Replacement of the 1937 Pattulo Bridge over the Fraser River is part of the Metro Vancouver mayors’ long-term plan. The photo is taken from the plan document.
Vicki and I attended a luncheon last week to hear from advocates for a Metro Vancouver transportation tax. The tax proposal will be the subject a ballot going out to households in March.
In 2014, regional transit mayors issued a long-term plan for upgrades to rapid transit, bus transit, regional roads and HandiDart service. The British Columbia government responded that any proposal for new fees or taxes to support the plan must be tested in a referendum. (The parties use the term “plebiscite”, but the difference seems academic.)
With a minority opposed, the mayors’ council decided that the ballot will ask Metro Vancouver residents to approve a one-half per cent increase in the seven per cent provincial sales tax. This increase would be dedicated to transit and regional roads.
The lead-off speaker at the luncheon was Greg Moore, mayor of the City of Port Coquitlam and chair of the Metro Vancouver county authority. His presentation lacked clarity and punch, but he made some compelling points.
- 1) There is no funding in the current transportation plan to support regional road upgrades, including the replacement of the obsolete Pattulo Bridge shown above.
2) The planned 25 per cent increase in bus service hours will include the creation of new frequent express bus routes. The number of “B-lines” is to increase from three to 11, serving most parts of the region. New frequent bus service will target areas of new employment growth. Eighty per cent of the new jobs created between now and 2040 would be served by either rapid transit or frequent bus service.

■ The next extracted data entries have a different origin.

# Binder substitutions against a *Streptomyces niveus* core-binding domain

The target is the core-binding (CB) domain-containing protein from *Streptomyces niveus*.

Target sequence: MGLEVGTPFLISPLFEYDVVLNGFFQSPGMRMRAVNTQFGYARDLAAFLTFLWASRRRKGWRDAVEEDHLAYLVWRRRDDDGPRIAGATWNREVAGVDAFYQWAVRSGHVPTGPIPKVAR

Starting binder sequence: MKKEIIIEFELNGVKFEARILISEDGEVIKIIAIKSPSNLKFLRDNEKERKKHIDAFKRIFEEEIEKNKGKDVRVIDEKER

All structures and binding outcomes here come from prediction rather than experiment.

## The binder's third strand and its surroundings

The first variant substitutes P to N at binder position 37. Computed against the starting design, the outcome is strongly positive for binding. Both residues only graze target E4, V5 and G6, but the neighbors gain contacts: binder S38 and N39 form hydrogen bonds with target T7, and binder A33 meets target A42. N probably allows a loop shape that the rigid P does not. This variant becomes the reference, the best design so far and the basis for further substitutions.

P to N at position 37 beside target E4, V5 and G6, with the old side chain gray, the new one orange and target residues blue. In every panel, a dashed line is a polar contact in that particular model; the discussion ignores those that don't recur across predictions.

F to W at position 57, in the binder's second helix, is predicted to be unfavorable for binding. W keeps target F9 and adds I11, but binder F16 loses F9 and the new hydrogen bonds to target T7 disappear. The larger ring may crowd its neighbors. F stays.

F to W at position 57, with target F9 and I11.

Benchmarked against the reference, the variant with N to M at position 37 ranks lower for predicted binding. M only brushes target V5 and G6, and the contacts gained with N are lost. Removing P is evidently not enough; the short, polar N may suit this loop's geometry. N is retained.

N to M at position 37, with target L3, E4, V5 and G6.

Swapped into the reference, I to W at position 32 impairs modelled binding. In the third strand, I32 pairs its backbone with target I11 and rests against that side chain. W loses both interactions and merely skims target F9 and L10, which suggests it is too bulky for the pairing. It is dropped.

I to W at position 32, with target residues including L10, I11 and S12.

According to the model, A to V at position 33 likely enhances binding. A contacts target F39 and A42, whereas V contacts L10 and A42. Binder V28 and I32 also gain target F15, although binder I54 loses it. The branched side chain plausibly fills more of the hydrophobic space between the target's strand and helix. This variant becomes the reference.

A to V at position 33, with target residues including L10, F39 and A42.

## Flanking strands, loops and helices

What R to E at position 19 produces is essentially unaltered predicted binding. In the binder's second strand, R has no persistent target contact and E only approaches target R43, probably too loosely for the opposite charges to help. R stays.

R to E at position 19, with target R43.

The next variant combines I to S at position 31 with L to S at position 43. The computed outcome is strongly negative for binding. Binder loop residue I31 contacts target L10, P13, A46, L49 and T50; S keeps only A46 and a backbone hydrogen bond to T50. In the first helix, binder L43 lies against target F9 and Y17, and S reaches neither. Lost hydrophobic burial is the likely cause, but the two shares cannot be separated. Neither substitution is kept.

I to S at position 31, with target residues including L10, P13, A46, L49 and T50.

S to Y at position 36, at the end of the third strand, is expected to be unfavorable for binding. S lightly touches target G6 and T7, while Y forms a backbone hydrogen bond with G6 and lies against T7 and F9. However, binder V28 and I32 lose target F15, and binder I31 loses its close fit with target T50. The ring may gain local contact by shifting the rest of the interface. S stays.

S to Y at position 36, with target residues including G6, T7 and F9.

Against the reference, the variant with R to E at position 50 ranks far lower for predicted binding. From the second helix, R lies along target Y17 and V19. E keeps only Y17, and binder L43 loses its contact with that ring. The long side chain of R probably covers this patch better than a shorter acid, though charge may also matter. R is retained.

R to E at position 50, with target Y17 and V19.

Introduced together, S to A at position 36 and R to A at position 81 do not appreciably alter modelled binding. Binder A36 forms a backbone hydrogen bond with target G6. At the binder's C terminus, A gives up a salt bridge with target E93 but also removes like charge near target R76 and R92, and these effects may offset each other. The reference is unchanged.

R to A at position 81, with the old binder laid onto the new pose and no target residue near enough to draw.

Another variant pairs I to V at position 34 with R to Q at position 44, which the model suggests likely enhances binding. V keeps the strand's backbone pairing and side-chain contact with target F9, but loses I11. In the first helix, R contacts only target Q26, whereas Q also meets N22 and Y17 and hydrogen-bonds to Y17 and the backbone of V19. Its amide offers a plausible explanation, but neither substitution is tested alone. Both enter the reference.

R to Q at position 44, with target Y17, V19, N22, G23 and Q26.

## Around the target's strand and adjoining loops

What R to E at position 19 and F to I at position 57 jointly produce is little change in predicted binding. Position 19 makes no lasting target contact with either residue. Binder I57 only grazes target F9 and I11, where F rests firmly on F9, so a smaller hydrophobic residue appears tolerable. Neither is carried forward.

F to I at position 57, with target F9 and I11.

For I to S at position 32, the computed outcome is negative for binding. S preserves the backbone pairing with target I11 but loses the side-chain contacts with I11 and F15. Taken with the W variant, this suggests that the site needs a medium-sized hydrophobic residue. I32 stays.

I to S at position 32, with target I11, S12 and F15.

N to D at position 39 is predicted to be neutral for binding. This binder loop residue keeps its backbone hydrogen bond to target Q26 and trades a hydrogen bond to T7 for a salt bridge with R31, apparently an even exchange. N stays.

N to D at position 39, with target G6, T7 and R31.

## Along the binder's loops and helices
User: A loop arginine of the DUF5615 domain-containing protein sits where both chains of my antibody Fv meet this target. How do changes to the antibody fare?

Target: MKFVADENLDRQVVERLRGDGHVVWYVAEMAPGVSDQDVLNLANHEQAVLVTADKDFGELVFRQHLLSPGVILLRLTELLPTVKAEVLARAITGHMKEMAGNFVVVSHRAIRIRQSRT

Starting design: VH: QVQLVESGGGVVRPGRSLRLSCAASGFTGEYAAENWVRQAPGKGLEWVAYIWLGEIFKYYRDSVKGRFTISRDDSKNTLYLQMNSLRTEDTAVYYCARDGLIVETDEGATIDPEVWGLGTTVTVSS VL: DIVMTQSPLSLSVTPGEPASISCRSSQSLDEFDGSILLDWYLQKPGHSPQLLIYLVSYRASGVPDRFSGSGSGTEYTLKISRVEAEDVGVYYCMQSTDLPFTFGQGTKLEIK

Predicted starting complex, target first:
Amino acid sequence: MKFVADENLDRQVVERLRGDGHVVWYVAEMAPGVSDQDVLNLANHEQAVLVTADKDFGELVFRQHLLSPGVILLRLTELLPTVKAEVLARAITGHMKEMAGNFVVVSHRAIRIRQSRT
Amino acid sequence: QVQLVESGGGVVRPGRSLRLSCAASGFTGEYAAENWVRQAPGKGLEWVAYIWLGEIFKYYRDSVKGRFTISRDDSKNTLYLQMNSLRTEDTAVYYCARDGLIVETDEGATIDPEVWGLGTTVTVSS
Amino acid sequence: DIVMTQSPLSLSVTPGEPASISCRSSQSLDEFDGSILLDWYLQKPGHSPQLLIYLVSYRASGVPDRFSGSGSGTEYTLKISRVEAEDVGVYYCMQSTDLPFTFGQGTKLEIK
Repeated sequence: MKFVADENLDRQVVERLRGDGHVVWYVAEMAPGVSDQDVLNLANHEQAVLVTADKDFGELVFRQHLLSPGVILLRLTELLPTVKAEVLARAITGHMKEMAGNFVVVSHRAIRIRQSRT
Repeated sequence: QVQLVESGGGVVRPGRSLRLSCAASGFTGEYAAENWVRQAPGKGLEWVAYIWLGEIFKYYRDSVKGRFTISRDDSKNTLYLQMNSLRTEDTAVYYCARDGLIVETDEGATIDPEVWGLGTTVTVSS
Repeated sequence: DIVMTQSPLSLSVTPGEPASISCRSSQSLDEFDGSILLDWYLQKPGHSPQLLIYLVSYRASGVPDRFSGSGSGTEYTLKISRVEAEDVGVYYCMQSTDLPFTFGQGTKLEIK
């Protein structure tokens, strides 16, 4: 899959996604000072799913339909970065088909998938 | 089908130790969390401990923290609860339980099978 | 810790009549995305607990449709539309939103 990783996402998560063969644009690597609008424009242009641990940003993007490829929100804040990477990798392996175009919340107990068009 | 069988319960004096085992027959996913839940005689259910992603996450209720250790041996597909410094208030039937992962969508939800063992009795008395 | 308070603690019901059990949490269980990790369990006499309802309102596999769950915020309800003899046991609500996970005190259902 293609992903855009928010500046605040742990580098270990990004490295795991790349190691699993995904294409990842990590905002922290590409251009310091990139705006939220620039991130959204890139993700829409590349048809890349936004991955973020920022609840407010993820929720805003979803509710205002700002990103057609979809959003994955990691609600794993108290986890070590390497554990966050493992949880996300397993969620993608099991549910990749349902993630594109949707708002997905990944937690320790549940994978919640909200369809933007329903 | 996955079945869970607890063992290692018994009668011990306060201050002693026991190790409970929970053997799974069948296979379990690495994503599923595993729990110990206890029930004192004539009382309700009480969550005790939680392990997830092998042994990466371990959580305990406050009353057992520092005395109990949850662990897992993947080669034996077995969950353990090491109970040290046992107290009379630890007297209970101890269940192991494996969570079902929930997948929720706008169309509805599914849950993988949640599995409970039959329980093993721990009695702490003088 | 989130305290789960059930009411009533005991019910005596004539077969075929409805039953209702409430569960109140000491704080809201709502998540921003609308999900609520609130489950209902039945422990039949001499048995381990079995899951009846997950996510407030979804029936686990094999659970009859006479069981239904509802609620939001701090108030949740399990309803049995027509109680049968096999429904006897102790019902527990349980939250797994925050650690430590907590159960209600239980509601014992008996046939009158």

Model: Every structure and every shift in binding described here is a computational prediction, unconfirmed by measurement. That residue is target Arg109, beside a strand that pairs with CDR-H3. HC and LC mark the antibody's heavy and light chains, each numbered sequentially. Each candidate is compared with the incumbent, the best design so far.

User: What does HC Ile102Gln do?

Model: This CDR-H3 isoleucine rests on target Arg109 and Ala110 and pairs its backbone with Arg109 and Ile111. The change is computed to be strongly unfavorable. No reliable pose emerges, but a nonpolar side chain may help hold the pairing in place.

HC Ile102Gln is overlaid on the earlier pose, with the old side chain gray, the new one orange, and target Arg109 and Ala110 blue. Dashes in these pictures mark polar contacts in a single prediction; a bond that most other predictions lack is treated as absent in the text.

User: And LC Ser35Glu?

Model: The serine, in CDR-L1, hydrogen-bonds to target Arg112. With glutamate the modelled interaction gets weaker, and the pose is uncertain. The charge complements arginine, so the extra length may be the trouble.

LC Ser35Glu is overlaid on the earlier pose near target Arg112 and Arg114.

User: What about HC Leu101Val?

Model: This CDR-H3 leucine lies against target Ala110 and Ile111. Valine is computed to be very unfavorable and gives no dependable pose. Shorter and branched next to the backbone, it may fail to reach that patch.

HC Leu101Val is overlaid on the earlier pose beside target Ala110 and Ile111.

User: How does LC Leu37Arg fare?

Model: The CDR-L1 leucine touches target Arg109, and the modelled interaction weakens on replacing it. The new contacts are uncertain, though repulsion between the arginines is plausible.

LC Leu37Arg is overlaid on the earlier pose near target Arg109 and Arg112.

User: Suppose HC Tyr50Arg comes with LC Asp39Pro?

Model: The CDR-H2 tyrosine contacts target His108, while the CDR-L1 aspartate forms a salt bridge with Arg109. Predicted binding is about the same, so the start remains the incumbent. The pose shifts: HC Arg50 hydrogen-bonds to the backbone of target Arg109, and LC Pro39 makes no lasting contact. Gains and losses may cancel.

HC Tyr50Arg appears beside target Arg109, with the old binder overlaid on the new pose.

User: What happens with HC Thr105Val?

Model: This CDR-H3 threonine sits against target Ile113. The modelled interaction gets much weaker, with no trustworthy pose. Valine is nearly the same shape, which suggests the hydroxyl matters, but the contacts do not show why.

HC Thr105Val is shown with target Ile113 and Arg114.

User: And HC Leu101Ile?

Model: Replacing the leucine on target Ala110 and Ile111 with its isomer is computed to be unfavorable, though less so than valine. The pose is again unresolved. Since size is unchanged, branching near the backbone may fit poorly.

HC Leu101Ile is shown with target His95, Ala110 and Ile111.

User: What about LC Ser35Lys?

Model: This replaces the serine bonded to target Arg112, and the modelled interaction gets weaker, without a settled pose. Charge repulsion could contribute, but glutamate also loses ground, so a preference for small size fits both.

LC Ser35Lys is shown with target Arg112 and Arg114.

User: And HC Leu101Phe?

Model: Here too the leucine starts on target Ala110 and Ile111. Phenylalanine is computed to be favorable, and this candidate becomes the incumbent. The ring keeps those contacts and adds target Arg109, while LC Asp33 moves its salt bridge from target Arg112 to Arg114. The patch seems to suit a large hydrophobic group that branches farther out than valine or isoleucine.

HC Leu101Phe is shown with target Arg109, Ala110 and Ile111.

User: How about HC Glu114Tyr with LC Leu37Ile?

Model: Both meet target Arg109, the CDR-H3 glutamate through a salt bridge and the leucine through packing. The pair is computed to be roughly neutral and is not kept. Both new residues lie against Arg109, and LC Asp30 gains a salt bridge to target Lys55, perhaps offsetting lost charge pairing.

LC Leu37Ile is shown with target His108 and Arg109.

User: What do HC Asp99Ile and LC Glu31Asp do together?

3) The benefits of transit system expansion, even defined in the simplest way, are shared across the region. Fifty-two per cent of riders in the city of Vancouver’s Broadway corridor — reputed to be the busiest bus corridor in North America — come from outside the city. Four per cent, for example, come from Port Coquitlam, a smallish city far from the Vancouver city boundary.
4) TransLink, the transportation authority, already subject to regular independent audits and special audits, will be subject to a new public audit to ensure that the proceeds of the sales tax are channelled to the expansion plan. There will also be a new external approval process related to the allocation of federal fuel tax dollars for transportation.
BC Chamber of Commerce CEO John Winter also spoke. He said a “no” vote will communicate to the provincial and federal governments that people in the Vancouver area don’t care about transit. And when the senior governments are asked to contribute to the next rapid transit project, they may ask: “Why should we?”
Both speakers emphasized that population, employment and traffic will increase significantly in the next 25 years in Metro Vancouver.
Won’t the increase in population translate into increased fares and property tax payments for the transportation system? Yes, fares already cover half the cost of transit, and revenues from fares and property taxes will grow, but it’s not enough. We’re becoming a more transit-dependent region. The next million people to set up households in Metro Vancouver will be far more transit-oriented than the previous million, by virtue of location, economics and preference.
The benefits from transportation investment are often diffuse. The flaws in Metro Vancouver’s system of transportation governance are acute. The TransLink brand is broken, and with voters eager to punish TransLink, a lopsided “No” vote seems likely. In some cases the reasoning is perverse; people who say their local service has been inadequate in the past are ready to vote against better transit in the future. A few critics have suggested that the system should be privatized; the result would be that the communities who complain most loudly about poor service would get no service at all.